(Available data)

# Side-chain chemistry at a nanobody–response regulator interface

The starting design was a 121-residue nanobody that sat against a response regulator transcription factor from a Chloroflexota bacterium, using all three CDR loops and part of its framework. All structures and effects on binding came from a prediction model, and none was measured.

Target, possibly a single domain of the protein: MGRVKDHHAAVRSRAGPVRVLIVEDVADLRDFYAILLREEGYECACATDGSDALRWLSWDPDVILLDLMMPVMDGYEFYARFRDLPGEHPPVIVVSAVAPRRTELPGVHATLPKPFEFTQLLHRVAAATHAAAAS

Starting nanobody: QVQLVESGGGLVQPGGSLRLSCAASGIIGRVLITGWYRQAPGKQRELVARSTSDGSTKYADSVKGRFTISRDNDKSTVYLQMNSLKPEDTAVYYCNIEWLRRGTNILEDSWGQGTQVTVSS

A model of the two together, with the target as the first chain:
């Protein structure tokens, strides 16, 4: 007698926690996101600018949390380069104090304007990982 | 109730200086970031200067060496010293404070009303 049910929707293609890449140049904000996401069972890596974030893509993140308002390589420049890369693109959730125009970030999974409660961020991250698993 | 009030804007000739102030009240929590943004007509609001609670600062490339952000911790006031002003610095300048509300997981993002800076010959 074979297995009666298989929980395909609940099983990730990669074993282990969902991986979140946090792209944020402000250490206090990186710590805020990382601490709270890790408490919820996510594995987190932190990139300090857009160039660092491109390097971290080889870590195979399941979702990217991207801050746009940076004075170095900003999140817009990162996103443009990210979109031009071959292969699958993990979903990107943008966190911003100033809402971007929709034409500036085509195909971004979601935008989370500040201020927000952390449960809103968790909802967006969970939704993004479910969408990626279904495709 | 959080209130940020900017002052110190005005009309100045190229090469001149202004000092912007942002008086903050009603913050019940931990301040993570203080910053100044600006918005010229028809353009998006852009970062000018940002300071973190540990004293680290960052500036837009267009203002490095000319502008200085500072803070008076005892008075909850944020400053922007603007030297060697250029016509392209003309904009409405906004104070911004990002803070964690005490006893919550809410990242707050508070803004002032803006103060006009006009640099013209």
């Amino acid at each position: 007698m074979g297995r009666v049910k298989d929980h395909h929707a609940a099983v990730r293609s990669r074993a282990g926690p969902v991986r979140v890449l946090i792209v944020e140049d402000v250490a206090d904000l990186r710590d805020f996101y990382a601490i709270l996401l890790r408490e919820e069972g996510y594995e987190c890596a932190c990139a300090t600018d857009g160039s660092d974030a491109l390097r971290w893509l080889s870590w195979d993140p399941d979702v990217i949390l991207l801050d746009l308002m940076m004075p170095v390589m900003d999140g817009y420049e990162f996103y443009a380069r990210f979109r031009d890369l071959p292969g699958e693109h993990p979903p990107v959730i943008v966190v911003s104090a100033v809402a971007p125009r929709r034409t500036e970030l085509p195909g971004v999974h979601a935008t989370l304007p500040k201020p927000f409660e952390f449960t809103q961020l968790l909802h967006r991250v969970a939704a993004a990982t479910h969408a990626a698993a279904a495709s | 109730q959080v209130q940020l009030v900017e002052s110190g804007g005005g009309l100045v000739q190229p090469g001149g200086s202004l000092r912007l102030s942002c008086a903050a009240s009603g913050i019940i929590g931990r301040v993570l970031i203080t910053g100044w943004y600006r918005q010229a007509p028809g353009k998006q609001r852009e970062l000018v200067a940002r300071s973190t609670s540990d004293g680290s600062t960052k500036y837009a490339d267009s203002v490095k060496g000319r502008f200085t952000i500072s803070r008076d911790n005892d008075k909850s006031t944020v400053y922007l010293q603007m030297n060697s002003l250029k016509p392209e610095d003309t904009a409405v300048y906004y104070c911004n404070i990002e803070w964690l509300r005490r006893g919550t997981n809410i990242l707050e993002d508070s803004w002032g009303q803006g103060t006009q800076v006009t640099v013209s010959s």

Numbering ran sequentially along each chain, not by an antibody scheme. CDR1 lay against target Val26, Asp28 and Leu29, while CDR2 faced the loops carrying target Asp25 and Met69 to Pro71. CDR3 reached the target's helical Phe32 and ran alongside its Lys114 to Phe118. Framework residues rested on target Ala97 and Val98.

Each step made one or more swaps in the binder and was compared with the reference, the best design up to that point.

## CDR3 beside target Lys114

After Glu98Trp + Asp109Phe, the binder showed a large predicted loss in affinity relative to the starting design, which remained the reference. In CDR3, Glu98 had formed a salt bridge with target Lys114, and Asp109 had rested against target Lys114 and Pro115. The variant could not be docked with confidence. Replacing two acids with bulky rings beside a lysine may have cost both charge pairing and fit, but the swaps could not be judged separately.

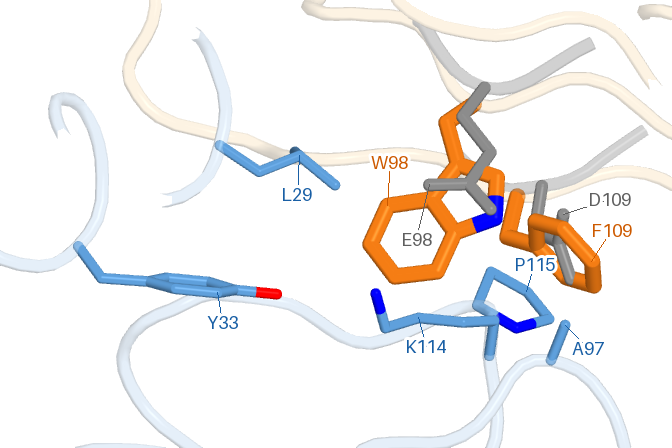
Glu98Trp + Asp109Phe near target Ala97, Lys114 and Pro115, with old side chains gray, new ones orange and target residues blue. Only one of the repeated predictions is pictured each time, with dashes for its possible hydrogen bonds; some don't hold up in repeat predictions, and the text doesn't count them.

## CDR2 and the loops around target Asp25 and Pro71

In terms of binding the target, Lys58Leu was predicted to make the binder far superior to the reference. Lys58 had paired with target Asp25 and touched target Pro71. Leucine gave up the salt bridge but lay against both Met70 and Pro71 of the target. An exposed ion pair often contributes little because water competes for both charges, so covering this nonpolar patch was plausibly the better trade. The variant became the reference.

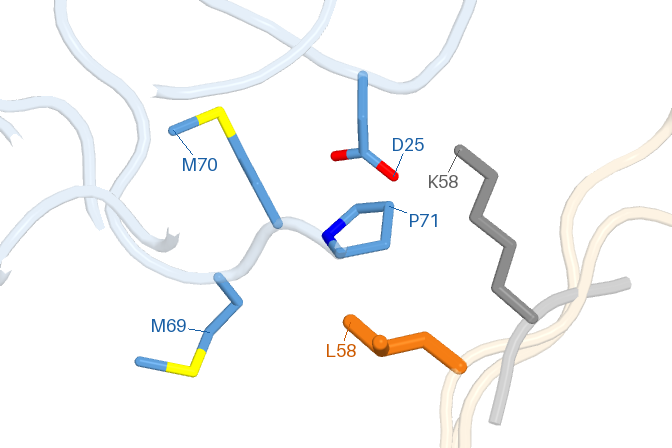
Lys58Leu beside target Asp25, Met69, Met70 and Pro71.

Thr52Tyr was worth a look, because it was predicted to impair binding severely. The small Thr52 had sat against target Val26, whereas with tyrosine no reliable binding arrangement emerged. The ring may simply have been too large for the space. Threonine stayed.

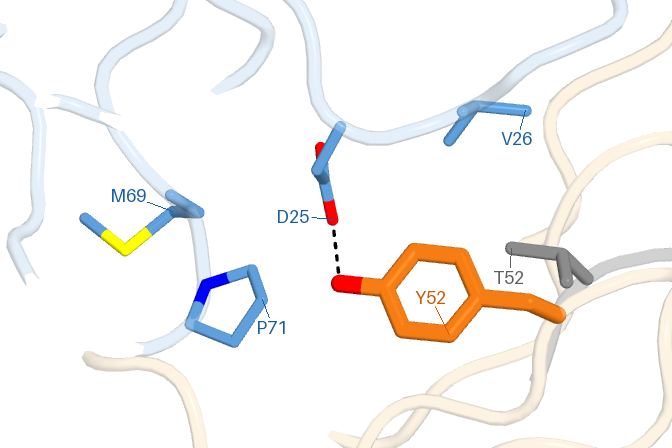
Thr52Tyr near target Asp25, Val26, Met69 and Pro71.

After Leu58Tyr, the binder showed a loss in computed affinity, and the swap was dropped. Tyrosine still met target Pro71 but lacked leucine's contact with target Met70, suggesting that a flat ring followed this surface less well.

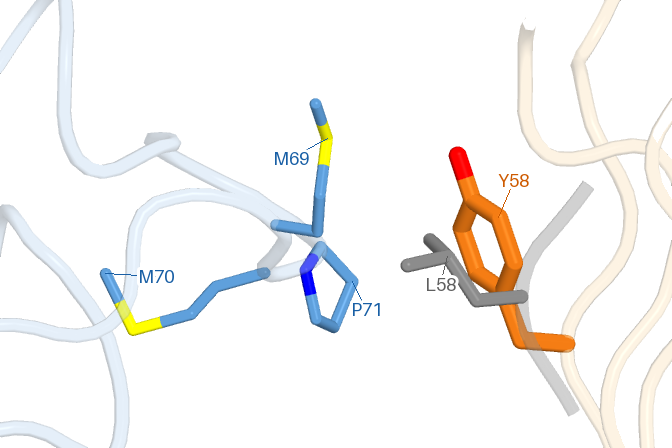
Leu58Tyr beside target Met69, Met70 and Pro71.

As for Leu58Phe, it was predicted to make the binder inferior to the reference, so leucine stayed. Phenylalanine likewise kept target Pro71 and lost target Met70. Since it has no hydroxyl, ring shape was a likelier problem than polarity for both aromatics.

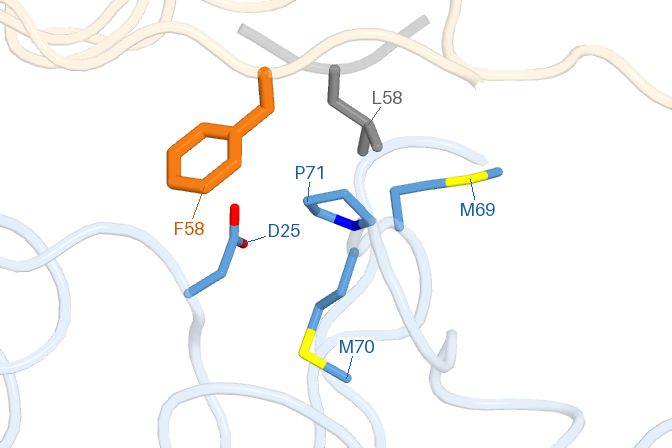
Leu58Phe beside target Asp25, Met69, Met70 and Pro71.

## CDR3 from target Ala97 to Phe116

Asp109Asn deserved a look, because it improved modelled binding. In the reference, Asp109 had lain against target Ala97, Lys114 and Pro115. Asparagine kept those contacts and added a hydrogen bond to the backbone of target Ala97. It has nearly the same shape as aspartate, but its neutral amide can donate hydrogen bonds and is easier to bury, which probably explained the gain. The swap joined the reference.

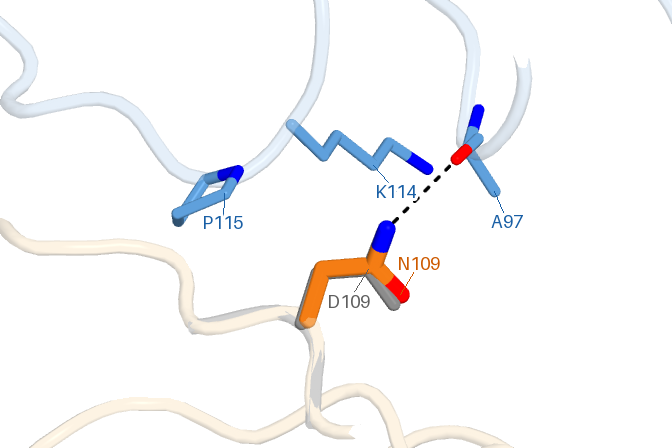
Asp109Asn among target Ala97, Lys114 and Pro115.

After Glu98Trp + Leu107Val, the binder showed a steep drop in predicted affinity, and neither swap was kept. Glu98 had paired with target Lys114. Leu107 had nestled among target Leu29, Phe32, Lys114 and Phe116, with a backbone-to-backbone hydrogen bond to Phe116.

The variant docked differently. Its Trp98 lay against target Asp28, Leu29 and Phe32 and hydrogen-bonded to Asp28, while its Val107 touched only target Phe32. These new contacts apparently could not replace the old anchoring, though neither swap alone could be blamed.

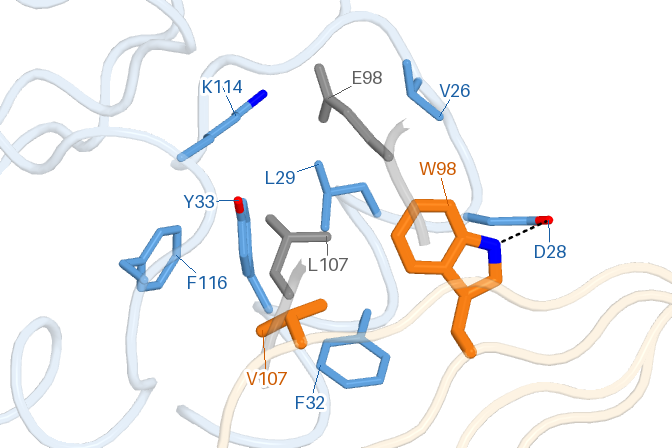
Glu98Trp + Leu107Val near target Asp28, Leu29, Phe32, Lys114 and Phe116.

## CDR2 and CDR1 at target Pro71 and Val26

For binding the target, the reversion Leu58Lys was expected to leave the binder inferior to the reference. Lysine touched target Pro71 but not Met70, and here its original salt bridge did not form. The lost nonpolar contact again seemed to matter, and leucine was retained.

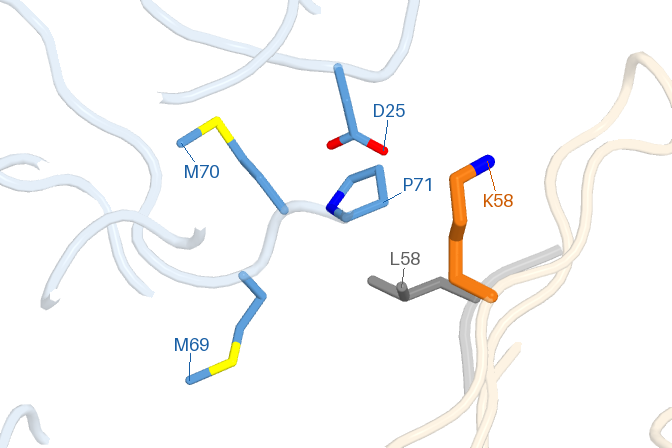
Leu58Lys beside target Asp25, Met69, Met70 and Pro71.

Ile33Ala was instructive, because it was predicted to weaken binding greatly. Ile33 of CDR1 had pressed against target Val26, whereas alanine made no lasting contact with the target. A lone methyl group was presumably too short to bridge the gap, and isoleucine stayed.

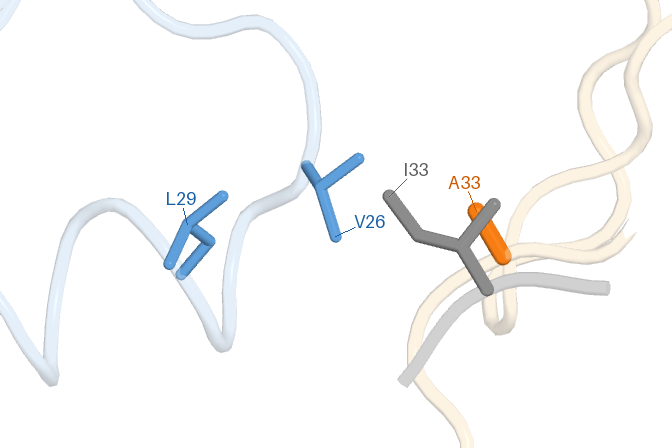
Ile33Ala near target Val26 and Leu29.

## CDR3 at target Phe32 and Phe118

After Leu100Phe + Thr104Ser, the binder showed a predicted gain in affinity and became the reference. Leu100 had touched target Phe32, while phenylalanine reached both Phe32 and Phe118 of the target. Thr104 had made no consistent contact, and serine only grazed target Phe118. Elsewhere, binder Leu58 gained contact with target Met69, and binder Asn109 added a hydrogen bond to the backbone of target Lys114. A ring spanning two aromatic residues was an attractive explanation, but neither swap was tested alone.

(End Available data)

Problem description: Note how many lines in the material hold the word "regulator", and give that number with nothing added.

Answer to this exercise: 2